Ultimately, quality call monitoring is about understanding human interactions. AI helps scale and speed up that understanding, but it can’t replace the human element entirely. At Liquid Voice, we believe in humans using AI – not AI replacing humans.
Blending AI with your QA team
The future of QA isn’t AI versus people, it’s people and AI, working together. Here’s how to build a hybrid model that works:
Use AI as a first pass
Let AI flag high-risk calls, surface common coaching themes or score calls against specific checklists. This lets your QA team focus on deeper reviews and strategic support, rather than routine tasks.
Focus analysts on coaching
With more time freed up, team leads and analysts can invest in higher-quality coaching, one-to-ones, and skill development. That’s where real behaviour change happens.
Integrate your tools
Modern QA platforms combine transcription, analytics and coaching into one system. Choose tools that enable end-to-end quality call centre monitoring, so your insights, feedback and compliance checks live in one place.

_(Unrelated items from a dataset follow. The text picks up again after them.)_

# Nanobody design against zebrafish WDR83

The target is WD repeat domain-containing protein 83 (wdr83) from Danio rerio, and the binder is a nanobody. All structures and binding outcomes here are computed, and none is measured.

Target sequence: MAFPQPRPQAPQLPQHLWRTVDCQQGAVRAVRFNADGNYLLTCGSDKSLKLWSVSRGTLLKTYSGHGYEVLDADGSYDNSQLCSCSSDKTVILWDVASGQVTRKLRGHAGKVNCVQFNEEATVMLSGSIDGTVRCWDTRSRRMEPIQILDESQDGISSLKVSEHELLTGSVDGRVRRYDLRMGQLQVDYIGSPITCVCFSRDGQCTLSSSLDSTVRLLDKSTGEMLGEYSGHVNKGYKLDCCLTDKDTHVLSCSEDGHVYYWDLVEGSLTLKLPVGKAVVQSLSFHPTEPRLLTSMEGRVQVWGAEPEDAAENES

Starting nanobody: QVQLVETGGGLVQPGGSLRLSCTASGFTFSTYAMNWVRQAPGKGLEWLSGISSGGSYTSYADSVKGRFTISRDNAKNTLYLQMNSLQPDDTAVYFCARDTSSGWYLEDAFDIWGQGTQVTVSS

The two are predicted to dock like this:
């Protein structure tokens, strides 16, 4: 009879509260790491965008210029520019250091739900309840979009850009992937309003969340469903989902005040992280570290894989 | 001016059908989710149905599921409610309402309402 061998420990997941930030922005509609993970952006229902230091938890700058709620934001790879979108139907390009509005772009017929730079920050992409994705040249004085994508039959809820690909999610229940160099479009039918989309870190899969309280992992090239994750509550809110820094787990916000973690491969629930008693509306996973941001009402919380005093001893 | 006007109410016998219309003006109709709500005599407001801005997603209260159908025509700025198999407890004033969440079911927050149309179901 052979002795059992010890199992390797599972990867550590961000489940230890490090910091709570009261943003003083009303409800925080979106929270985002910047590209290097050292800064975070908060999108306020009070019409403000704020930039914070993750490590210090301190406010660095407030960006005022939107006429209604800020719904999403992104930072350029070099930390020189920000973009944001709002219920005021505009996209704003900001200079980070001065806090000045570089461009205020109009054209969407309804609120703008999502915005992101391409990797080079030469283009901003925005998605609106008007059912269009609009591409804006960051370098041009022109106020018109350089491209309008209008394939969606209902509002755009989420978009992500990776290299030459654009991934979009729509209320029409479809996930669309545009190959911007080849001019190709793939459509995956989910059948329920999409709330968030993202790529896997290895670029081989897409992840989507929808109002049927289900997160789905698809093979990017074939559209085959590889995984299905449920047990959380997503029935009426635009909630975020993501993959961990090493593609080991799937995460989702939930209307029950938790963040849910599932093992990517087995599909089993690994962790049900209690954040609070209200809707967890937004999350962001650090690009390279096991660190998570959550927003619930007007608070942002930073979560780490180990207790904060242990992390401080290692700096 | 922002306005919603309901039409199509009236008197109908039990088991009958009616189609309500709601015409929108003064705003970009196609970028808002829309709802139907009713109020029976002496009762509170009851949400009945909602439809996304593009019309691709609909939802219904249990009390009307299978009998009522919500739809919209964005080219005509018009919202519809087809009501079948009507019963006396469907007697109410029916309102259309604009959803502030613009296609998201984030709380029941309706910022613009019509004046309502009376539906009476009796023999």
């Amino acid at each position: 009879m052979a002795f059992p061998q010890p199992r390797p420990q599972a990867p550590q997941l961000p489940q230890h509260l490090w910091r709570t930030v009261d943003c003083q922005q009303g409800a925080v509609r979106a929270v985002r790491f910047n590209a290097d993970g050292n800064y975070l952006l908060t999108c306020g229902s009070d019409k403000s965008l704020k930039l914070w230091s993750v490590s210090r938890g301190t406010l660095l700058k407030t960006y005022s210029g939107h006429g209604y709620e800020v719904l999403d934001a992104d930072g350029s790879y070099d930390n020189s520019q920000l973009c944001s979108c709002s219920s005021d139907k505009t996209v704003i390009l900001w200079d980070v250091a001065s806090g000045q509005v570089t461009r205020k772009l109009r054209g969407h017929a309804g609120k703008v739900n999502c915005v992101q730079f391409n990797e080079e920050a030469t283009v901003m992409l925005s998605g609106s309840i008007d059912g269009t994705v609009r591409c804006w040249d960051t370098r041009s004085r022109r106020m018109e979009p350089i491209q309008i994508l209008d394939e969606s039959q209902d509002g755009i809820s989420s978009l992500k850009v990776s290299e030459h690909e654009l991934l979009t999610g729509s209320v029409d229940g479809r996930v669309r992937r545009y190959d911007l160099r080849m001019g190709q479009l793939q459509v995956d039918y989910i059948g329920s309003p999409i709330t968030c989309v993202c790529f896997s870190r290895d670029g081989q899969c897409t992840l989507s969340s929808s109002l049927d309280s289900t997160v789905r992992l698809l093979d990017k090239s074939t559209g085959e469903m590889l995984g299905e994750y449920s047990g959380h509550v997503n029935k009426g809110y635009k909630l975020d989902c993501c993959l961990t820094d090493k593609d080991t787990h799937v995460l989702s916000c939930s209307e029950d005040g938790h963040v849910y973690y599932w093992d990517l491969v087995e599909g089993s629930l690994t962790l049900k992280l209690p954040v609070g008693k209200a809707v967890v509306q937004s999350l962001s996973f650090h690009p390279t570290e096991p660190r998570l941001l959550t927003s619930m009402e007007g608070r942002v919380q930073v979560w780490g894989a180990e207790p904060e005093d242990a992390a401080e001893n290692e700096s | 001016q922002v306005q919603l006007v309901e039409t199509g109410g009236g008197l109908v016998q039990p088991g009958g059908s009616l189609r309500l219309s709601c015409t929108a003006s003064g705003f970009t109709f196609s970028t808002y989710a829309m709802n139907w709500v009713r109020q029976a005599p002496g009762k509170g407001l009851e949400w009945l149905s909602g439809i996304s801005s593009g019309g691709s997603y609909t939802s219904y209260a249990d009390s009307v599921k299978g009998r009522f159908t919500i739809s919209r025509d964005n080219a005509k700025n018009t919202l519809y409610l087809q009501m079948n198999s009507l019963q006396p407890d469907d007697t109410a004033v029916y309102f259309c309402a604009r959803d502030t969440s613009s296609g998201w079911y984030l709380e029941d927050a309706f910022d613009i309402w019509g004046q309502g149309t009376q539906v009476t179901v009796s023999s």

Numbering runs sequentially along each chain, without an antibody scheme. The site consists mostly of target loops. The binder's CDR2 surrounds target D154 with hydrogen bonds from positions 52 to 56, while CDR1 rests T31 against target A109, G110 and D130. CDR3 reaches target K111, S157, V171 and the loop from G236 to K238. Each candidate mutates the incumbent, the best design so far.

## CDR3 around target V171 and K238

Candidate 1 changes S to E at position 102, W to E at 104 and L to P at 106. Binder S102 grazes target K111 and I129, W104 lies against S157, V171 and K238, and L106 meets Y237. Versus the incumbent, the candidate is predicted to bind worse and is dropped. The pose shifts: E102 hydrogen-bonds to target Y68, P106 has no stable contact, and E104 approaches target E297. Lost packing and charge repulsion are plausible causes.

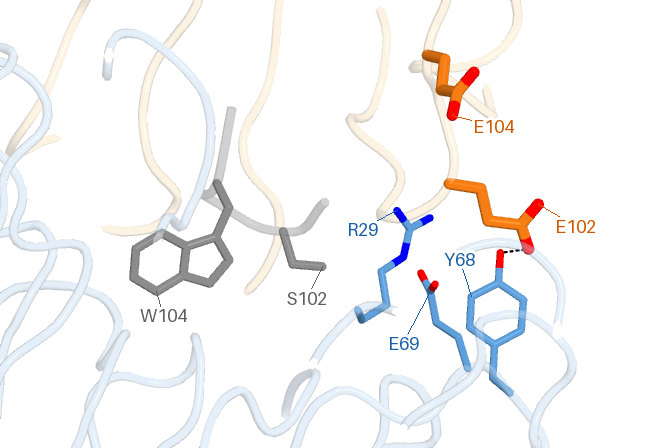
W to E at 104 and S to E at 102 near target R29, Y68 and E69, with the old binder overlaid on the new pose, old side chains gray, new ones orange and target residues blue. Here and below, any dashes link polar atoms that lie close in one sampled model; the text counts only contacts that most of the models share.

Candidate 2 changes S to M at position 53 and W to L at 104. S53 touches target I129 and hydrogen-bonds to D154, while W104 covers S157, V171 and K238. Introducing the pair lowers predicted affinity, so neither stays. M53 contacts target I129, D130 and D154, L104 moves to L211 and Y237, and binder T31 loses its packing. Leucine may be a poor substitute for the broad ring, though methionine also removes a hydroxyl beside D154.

Use AI to improve your QA forms
AI doesn’t just support evaluations, it can also help improve the tools you use to measure them. By analysing large volumes of interactions, AI can highlight which agent behaviours most influence outcomes like CSAT, compliance or first call resolution. These insights can guide the creation or refinement of your quality monitoring forms, ensuring that scorecards reflect what actually drives performance. This data-driven approach results in more relevant, focused criteria—reducing guesswork and improving the effectiveness of your QA programme.
Conclusion
AI has transformed the speed, scope and precision of call quality monitoring. By automating menial analysis admin and surfacing actionable insights, AI call quality monitoring empowers contact centres to evaluate more calls, respond faster and coach more effectively.
But AI is a force multiplier. Its real value comes when paired with human judgement, empathy and insight. For QA leaders, the goal should be to find the right balance: using AI where it adds efficiency, while preserving the people-centric elements that drive true service improvement.
Review your call quality monitoring goals and processes to see where automation can offer support, without sacrificing quality, fairness or team engagement.